◆ Exercise inputs
- - -

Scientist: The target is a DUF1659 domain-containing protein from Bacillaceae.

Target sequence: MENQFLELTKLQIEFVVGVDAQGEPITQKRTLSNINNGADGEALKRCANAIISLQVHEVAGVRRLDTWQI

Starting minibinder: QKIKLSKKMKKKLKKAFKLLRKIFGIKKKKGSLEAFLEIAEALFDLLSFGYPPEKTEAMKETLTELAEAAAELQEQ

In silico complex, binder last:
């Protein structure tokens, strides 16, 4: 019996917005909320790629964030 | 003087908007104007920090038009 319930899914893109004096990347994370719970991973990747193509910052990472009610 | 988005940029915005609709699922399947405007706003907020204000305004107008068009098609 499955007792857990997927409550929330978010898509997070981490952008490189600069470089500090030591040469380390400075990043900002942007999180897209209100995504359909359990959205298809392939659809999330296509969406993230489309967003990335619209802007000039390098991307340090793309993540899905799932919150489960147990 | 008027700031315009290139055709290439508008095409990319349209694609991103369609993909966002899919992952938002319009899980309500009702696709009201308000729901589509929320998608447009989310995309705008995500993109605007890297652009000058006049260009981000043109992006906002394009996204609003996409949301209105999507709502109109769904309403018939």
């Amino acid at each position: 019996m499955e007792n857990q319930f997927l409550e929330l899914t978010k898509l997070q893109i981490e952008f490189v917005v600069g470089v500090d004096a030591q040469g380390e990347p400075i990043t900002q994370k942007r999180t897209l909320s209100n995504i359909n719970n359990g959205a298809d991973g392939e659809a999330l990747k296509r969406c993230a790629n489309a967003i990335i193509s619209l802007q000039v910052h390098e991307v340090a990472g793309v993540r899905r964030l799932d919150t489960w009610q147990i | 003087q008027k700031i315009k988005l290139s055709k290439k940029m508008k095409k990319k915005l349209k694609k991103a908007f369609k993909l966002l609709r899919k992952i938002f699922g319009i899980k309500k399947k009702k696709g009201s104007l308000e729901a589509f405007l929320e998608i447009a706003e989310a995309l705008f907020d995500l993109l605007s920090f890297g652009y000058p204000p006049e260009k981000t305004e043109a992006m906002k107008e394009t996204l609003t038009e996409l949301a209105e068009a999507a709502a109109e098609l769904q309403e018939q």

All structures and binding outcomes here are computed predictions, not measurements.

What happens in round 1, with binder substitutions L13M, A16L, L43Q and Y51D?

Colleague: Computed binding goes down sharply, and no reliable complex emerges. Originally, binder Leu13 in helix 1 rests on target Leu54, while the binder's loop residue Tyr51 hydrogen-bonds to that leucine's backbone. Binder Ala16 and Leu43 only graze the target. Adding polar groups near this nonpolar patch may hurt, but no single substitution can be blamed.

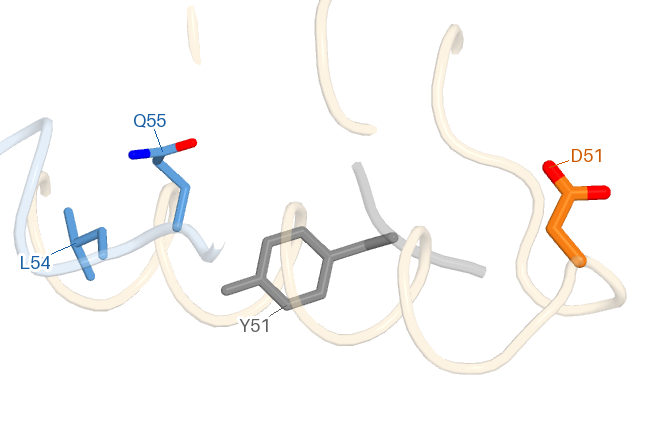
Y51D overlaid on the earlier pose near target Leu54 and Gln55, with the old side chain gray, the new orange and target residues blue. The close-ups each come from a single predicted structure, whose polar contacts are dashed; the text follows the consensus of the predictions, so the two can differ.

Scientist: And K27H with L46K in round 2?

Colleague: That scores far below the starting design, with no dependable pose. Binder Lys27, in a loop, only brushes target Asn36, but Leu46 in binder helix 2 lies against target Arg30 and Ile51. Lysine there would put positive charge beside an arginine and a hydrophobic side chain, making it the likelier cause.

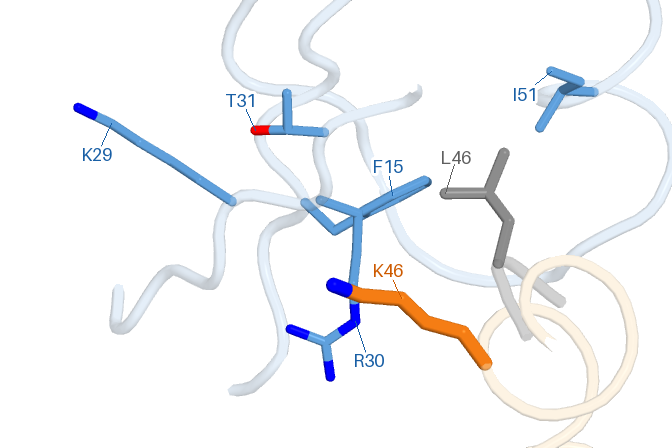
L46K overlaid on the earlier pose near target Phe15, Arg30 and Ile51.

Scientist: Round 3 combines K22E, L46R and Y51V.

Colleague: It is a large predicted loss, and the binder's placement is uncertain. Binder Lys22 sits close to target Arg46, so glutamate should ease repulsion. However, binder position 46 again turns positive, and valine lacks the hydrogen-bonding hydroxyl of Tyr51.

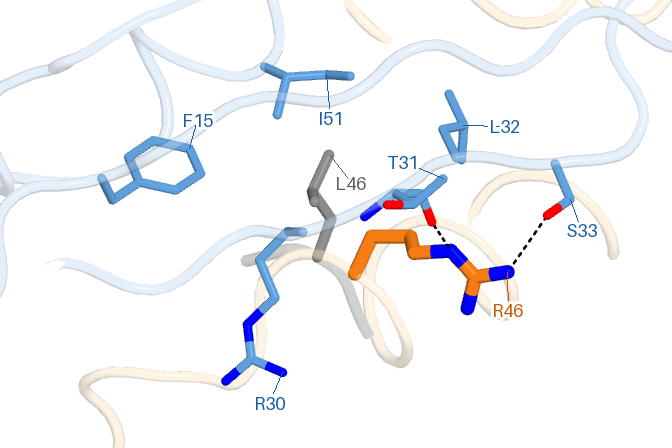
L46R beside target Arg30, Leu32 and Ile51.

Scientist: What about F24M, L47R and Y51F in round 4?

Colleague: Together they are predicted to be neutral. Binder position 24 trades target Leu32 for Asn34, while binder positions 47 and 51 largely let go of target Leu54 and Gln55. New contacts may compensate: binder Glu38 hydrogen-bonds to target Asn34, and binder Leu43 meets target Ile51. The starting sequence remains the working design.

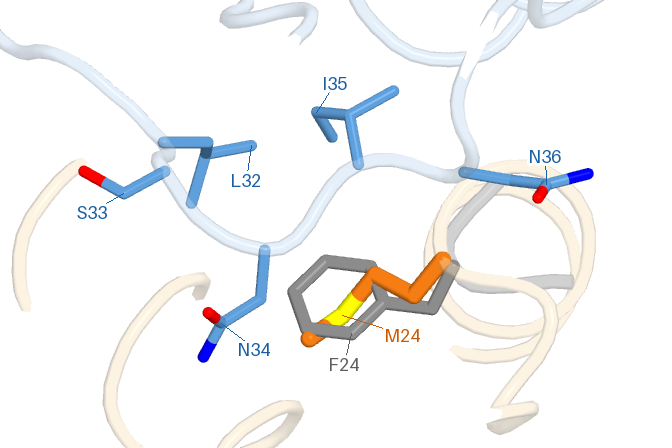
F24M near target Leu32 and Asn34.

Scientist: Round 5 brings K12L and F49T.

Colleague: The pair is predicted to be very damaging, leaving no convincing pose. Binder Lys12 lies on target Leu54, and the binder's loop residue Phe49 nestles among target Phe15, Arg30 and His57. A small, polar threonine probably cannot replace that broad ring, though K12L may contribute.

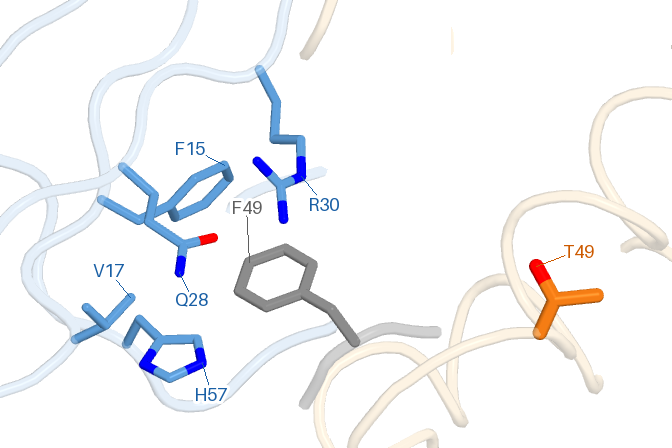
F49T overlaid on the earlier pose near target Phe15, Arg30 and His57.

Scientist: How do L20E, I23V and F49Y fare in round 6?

- - -

◆ Work order
Check the records above and copy each line that has the string "predictions".

◆ Answer below
All structures and binding outcomes here are computed predictions, not measurements.
Y51D overlaid on the earlier pose near target Leu54 and Gln55, with the old side chain gray, the new orange and target residues blue. The close-ups each come from a single predicted structure, whose polar contacts are dashed; the text follows the consensus of the predictions, so the two can differ.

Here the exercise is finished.